Thursday, August 10, 2017

38+3

Dear Keene kids
 
I'm currently typing this during my lunch break on my last day or work before going on parental leave. I'm 38+3 weeks and feeling great, apart from having put on over 20kg already! I wanted to write this post in anticipation of what's going to happen in the next few weeks.
 
After Matt's birth didn't go as I'd hoped (we were of course grateful that you were born healthy and happy Machu), I suffered a lot of trauma. It was difficult for me to explain this to people because I had a perfect little son in my arms and I was recovering from the caesarean nicely. However I was so upset at the lack of control or say I had in what had happened to my own body and the long term ramifications of Matt being born via surgery and not naturally that I fell into a deep depression. Thankfully after almost three years of struggling with the thought of 'what if' I sought counselling and am in a much better place.
 
I have spent the last (almost) four years researching how to prevent this happening again with your birth, Baby Keene.
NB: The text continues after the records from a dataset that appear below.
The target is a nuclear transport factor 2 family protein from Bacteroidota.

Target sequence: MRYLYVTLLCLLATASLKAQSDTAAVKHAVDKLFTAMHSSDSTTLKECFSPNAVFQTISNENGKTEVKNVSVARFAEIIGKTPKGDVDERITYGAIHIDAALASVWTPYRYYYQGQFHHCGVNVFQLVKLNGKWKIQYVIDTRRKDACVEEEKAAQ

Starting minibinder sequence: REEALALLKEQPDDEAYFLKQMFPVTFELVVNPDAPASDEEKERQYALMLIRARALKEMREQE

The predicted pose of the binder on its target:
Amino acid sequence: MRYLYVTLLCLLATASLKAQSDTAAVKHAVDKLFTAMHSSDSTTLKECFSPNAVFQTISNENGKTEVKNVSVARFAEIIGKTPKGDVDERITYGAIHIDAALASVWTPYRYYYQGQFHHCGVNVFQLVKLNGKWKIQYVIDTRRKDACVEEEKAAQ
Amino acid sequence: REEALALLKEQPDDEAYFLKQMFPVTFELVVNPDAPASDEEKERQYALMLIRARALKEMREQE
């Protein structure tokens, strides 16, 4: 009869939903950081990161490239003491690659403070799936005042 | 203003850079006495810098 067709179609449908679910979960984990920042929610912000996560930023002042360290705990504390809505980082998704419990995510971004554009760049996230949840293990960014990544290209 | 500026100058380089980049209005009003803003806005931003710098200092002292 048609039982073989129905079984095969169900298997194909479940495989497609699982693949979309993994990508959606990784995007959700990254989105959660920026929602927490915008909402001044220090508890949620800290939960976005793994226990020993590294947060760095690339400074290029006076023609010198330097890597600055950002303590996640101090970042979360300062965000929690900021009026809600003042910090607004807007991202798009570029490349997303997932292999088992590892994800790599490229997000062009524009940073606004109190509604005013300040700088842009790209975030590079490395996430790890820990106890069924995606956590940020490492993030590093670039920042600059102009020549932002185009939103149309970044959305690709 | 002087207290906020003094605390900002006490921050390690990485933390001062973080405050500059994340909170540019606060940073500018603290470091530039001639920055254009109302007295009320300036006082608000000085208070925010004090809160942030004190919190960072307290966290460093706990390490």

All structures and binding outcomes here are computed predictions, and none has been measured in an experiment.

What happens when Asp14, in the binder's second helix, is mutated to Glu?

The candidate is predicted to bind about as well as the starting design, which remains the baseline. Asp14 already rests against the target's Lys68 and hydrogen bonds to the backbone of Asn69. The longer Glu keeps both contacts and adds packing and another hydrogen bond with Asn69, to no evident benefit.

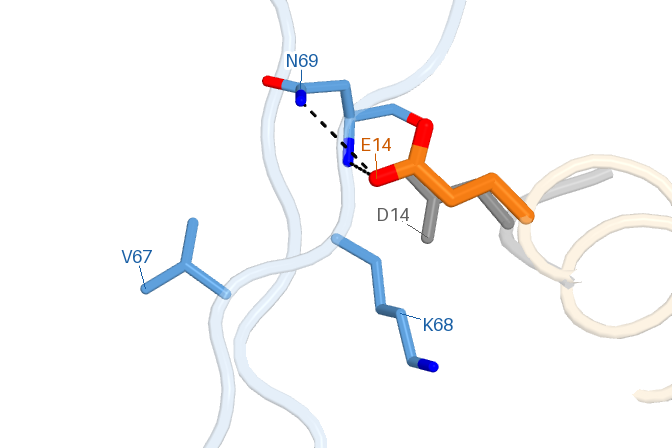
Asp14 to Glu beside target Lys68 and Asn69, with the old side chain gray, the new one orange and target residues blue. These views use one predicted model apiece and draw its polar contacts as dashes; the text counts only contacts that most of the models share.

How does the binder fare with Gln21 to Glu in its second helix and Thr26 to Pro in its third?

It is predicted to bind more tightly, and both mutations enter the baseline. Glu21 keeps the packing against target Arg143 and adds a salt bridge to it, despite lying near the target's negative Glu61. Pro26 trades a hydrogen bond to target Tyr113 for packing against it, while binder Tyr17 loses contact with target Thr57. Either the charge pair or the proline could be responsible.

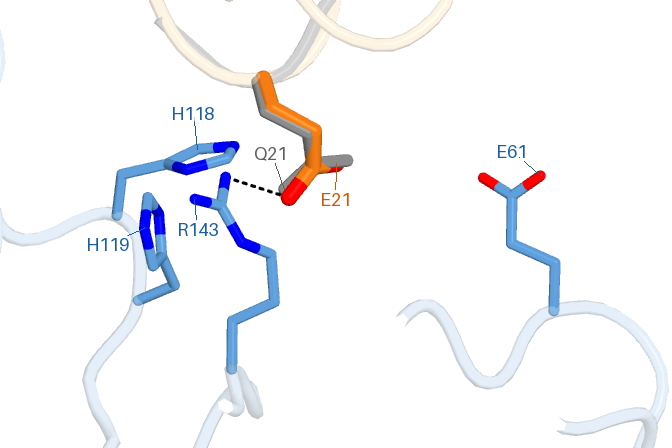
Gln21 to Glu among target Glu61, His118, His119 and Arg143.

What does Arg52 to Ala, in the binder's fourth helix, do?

I can't guarantee that you won't be born by caesarean too, but you will NOT be forced out of my tummy unless there is a true medical emergency and I give the go ahead. I have a feeling the support team we have this time will make for an entirely different experience, and the knowledge and convictions I hold will make up for any rabbit holes that may appear.
 
Matt, I'm sorry you didn't get the happy and healthy mum that you deserved. I'm sorry you may have health problems in the future because you didn't get the benefits to your gut of a vaginal birth. I hope our 3.5 years of breastfeeding has helped but I have no way of knowing. I'm sorry you, as our first born, have born the brunt of our naivety as first-time parents. The gift in this is that you have given your sibling a strong chance of having a better start, so you are already an amazing big brother.
 
Baby Keene, I'm waiting patiently for you to choose your birthday. You will not be rushed out and you will not have any deadlines put on you. I trust you to let me know when you're ready to come earth-side and I trust my body to keep you safe until then. The universe knows when you'll be here, for it is already written in the stars. I am sure we are going to make an awesome team and will absolutely ROCK your birth!!